# What is required:
Once you find the line below that has "Q: Up, down, or flat after I98S/D102H?", output it and every line after it exactly, stopping after the line that has "Q: Weaker or stronger: that", with no pictures.

# Data provided:

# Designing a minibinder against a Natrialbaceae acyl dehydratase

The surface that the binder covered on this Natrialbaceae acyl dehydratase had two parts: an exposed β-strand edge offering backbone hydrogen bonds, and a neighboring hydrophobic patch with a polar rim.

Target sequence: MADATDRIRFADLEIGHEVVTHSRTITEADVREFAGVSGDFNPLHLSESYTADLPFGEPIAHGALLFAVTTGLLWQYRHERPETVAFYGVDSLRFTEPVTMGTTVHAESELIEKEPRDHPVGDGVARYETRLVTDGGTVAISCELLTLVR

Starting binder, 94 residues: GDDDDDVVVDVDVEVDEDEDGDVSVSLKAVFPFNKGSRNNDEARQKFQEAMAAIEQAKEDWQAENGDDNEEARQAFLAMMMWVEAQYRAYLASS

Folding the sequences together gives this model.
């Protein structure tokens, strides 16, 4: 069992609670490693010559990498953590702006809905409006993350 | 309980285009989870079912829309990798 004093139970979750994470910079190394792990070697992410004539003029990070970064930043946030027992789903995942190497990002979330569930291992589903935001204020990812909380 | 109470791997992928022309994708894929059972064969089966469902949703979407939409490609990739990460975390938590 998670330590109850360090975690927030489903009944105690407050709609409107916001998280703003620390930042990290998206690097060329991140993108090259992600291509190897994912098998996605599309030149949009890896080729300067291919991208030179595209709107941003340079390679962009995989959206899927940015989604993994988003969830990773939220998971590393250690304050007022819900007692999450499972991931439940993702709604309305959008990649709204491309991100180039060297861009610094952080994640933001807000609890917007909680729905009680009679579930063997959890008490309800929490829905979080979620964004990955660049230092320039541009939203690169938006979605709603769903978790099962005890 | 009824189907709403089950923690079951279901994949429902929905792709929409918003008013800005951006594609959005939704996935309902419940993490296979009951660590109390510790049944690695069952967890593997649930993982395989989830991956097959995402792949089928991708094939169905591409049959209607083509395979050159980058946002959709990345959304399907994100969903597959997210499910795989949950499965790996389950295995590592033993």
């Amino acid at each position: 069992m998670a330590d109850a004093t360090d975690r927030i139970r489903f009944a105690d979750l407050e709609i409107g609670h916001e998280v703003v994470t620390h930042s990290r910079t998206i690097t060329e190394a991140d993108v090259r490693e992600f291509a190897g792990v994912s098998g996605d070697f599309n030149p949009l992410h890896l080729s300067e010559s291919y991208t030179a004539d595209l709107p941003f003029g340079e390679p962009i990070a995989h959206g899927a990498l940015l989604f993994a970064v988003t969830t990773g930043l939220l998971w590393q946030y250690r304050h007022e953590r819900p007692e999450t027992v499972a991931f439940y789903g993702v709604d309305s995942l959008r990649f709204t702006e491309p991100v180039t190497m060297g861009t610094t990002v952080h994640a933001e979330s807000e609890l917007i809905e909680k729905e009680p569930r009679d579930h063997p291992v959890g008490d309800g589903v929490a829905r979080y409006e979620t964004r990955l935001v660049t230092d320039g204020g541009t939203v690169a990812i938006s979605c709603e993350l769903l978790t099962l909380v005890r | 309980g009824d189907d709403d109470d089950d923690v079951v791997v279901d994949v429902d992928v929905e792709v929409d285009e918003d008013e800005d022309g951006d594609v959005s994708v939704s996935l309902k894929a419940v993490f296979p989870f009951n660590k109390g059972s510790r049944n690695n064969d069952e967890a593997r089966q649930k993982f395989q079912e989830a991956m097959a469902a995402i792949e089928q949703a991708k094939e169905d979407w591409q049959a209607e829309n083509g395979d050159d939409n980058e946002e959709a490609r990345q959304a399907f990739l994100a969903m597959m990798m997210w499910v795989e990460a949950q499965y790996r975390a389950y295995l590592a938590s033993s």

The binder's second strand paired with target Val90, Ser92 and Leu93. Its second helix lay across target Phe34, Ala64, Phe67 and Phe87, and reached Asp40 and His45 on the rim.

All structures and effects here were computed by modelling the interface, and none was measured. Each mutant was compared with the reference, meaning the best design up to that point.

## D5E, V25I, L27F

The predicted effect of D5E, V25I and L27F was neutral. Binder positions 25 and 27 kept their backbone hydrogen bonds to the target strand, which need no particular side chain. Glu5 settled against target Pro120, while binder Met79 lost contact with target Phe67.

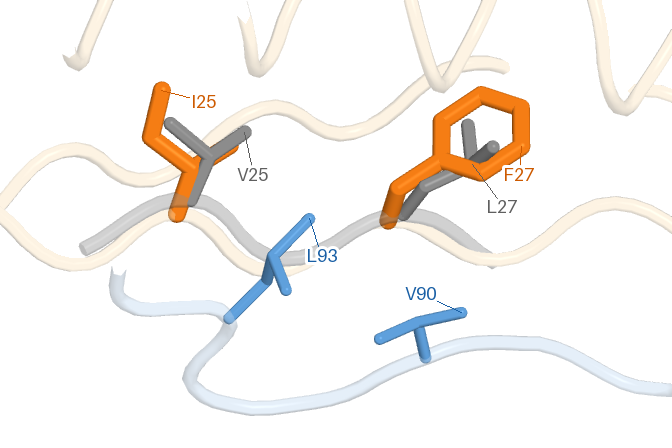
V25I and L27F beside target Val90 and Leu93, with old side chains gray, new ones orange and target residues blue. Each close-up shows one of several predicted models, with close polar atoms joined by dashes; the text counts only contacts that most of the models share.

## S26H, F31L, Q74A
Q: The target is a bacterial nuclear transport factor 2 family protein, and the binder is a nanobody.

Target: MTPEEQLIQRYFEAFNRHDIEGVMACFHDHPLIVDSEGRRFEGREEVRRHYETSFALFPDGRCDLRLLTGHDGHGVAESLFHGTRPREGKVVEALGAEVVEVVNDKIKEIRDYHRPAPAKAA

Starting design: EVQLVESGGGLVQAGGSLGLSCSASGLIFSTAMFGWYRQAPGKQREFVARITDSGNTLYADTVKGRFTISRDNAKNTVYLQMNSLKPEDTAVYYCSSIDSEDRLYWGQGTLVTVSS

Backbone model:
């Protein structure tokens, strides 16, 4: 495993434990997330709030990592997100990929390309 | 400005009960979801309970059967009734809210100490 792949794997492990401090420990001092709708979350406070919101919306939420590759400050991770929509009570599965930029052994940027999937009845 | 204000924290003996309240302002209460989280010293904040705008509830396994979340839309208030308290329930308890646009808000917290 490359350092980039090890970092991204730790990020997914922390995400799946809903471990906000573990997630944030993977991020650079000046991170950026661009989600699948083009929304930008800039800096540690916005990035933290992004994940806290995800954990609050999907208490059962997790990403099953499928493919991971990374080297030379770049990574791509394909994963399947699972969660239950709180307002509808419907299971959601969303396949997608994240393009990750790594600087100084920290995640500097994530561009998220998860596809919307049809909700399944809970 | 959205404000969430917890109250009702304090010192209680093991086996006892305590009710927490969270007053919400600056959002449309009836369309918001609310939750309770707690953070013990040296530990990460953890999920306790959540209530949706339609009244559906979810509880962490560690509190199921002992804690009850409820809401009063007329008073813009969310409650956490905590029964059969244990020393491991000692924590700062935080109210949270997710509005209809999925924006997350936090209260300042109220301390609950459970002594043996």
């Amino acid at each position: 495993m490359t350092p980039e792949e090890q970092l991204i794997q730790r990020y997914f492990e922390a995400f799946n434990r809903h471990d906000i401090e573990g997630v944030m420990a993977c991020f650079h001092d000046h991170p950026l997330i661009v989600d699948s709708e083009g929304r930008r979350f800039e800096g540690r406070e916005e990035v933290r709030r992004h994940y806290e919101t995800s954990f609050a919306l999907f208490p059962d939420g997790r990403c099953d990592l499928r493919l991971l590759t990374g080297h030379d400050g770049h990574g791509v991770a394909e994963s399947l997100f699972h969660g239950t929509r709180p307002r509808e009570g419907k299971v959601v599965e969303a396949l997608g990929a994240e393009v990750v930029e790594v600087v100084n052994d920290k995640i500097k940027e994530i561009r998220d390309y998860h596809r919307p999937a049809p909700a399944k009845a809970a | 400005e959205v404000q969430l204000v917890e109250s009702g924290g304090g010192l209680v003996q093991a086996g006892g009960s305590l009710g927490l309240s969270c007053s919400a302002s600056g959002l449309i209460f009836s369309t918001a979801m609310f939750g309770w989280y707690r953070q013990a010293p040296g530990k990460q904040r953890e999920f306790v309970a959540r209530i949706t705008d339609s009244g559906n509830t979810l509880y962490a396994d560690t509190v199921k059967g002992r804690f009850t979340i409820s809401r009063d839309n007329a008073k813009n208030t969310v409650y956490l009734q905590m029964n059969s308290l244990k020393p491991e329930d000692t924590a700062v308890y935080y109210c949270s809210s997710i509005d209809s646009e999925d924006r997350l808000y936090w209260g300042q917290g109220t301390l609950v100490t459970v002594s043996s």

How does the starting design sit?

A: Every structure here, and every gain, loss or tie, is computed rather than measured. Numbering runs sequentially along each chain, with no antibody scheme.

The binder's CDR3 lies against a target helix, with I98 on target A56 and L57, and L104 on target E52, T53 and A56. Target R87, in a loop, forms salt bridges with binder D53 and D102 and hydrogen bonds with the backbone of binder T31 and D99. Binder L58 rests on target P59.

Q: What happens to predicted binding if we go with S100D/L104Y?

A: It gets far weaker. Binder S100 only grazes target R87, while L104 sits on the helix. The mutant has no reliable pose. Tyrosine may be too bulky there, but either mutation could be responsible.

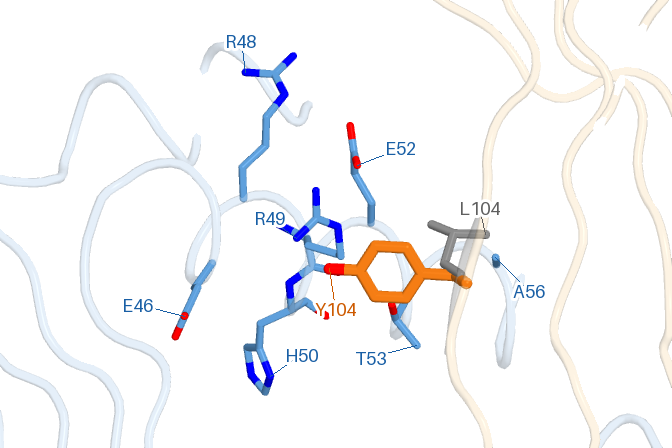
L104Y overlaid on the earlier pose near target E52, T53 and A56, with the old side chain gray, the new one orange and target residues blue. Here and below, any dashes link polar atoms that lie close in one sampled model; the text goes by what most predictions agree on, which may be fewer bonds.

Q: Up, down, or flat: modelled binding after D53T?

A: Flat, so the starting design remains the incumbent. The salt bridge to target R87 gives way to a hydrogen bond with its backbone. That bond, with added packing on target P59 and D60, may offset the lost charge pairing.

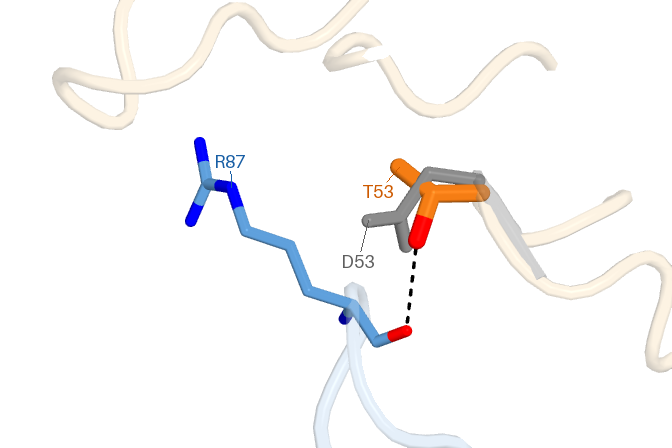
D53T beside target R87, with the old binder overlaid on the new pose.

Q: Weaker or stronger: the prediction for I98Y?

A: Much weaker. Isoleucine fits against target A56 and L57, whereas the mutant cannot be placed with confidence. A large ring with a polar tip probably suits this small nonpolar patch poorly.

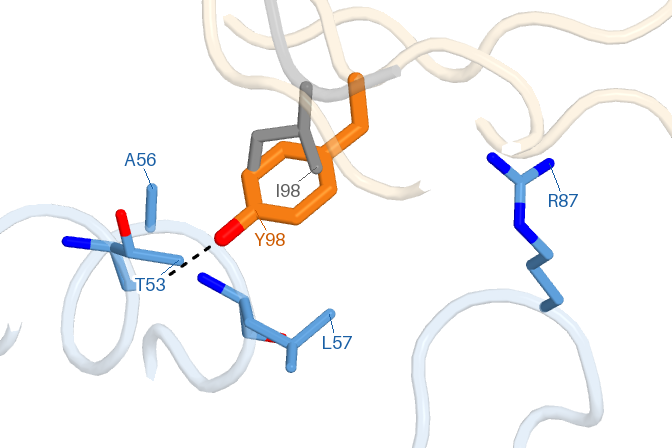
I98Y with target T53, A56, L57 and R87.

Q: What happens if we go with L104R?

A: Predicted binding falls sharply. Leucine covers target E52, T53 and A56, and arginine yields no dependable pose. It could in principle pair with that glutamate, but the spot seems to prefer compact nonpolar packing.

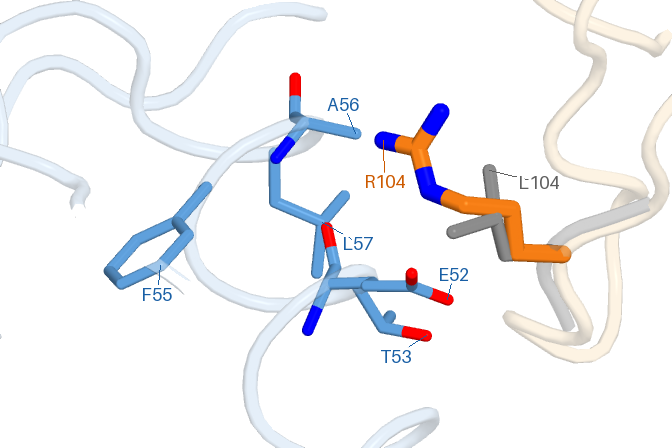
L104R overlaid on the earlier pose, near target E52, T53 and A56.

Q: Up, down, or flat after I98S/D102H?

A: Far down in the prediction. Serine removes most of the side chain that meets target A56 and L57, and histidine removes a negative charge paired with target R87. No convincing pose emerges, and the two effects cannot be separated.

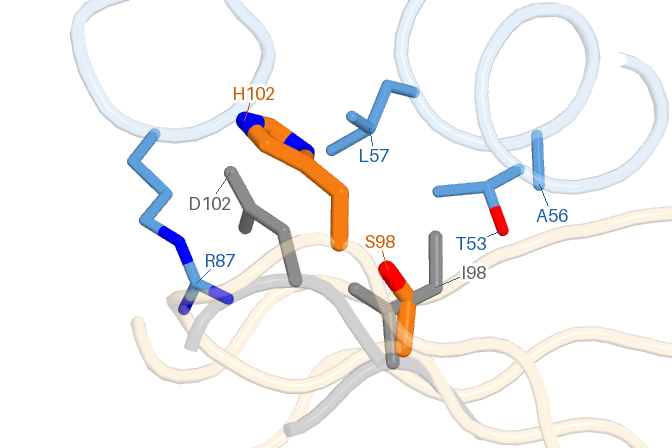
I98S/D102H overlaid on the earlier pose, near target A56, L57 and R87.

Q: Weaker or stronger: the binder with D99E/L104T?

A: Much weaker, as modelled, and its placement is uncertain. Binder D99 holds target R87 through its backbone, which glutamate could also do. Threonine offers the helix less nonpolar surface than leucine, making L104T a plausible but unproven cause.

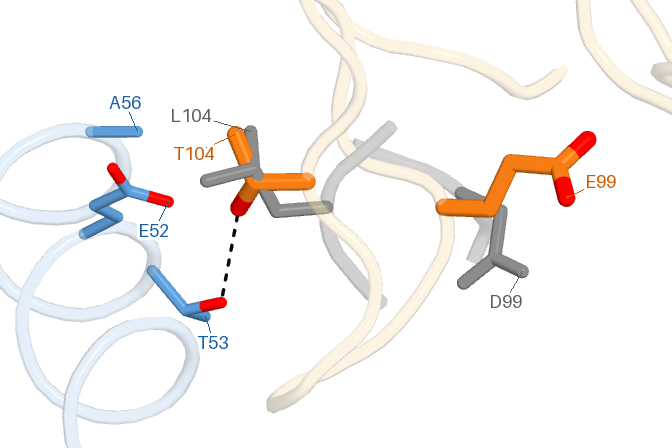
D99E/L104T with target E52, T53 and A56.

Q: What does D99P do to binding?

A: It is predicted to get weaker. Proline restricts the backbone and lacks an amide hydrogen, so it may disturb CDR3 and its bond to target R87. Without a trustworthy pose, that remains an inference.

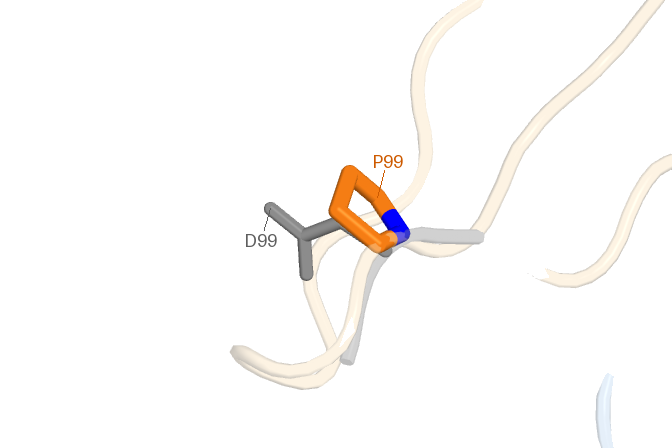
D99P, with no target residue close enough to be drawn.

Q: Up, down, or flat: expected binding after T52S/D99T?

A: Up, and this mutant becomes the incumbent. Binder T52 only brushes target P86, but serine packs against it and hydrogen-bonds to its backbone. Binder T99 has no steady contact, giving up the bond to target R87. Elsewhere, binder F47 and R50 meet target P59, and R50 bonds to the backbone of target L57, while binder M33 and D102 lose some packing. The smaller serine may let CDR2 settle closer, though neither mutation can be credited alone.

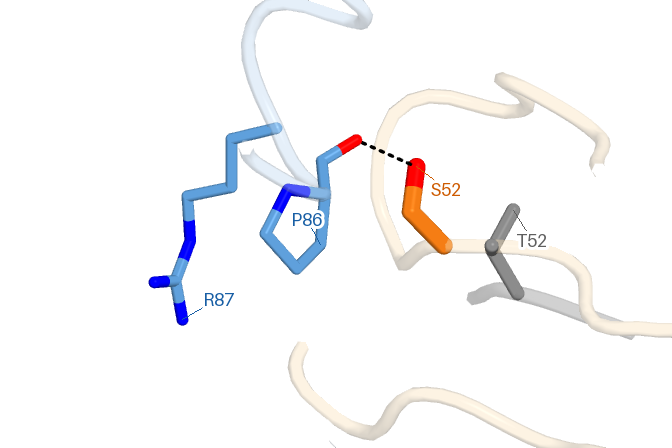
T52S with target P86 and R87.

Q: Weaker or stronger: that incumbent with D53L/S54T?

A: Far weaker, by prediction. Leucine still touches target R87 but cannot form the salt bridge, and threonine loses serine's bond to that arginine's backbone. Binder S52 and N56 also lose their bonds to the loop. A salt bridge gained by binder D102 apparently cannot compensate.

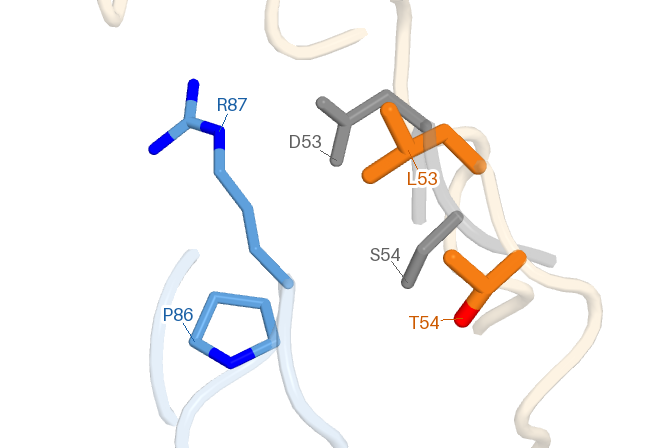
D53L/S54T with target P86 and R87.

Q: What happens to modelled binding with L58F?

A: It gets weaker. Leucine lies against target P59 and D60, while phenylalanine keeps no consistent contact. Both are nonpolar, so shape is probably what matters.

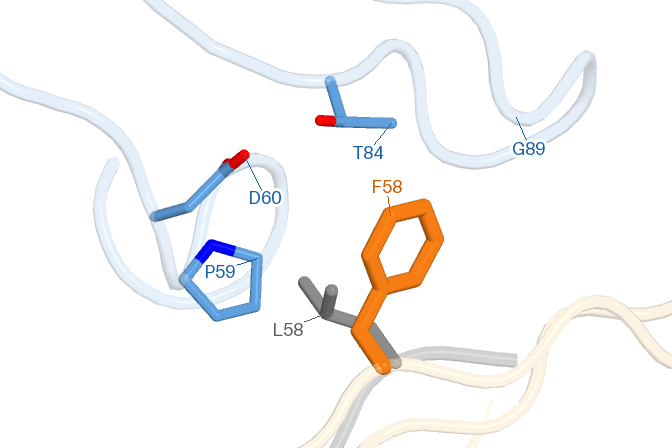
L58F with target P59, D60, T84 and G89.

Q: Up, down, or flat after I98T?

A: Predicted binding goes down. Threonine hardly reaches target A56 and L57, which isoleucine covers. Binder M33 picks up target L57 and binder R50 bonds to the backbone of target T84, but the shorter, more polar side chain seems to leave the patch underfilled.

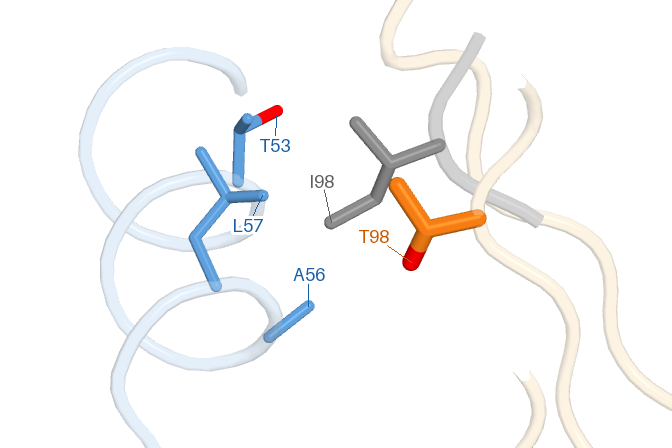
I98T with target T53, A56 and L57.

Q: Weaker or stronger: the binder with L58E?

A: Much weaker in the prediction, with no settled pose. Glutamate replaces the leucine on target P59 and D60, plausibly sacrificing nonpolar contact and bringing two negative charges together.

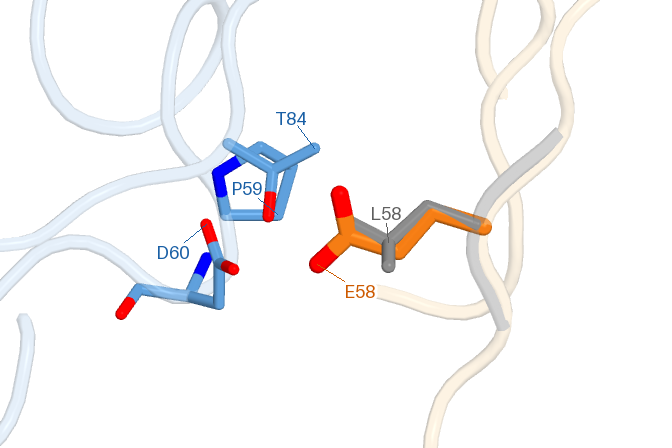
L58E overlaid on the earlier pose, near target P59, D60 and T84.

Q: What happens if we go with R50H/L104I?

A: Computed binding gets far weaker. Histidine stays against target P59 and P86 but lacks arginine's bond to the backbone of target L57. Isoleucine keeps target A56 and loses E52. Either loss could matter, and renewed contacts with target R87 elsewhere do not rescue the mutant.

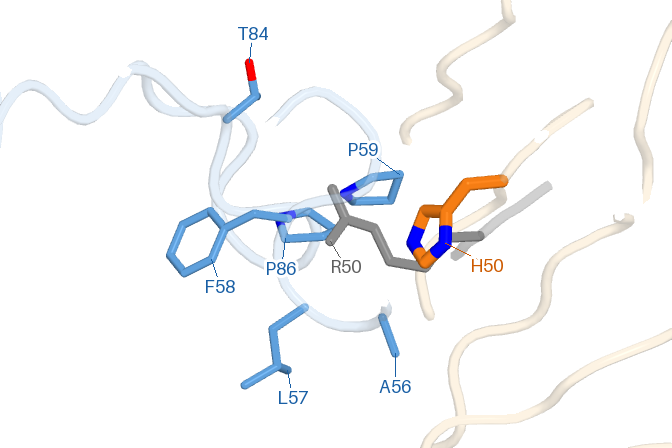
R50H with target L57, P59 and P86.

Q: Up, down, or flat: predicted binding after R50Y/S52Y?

# Expected output:
Q: Up, down, or flat after I98S/D102H?

A: Far down in the prediction. Serine removes most of the side chain that meets target A56 and L57, and histidine removes a negative charge paired with target R87. No convincing pose emerges, and the two effects cannot be separated.

I98S/D102H overlaid on the earlier pose, near target A56, L57 and R87.

Q: Weaker or stronger: the binder with D99E/L104T?

A: Much weaker, as modelled, and its placement is uncertain. Binder D99 holds target R87 through its backbone, which glutamate could also do. Threonine offers the helix less nonpolar surface than leucine, making L104T a plausible but unproven cause.

D99E/L104T with target E52, T53 and A56.

Q: What does D99P do to binding?

A: It is predicted to get weaker. Proline restricts the backbone and lacks an amide hydrogen, so it may disturb CDR3 and its bond to target R87. Without a trustworthy pose, that remains an inference.

D99P, with no target residue close enough to be drawn.

Q: Up, down, or flat: expected binding after T52S/D99T?

A: Up, and this mutant becomes the incumbent. Binder T52 only brushes target P86, but serine packs against it and hydrogen-bonds to its backbone. Binder T99 has no steady contact, giving up the bond to target R87. Elsewhere, binder F47 and R50 meet target P59, and R50 bonds to the backbone of target L57, while binder M33 and D102 lose some packing. The smaller serine may let CDR2 settle closer, though neither mutation can be credited alone.

T52S with target P86 and R87.

Q: Weaker or stronger: that incumbent with D53L/S54T?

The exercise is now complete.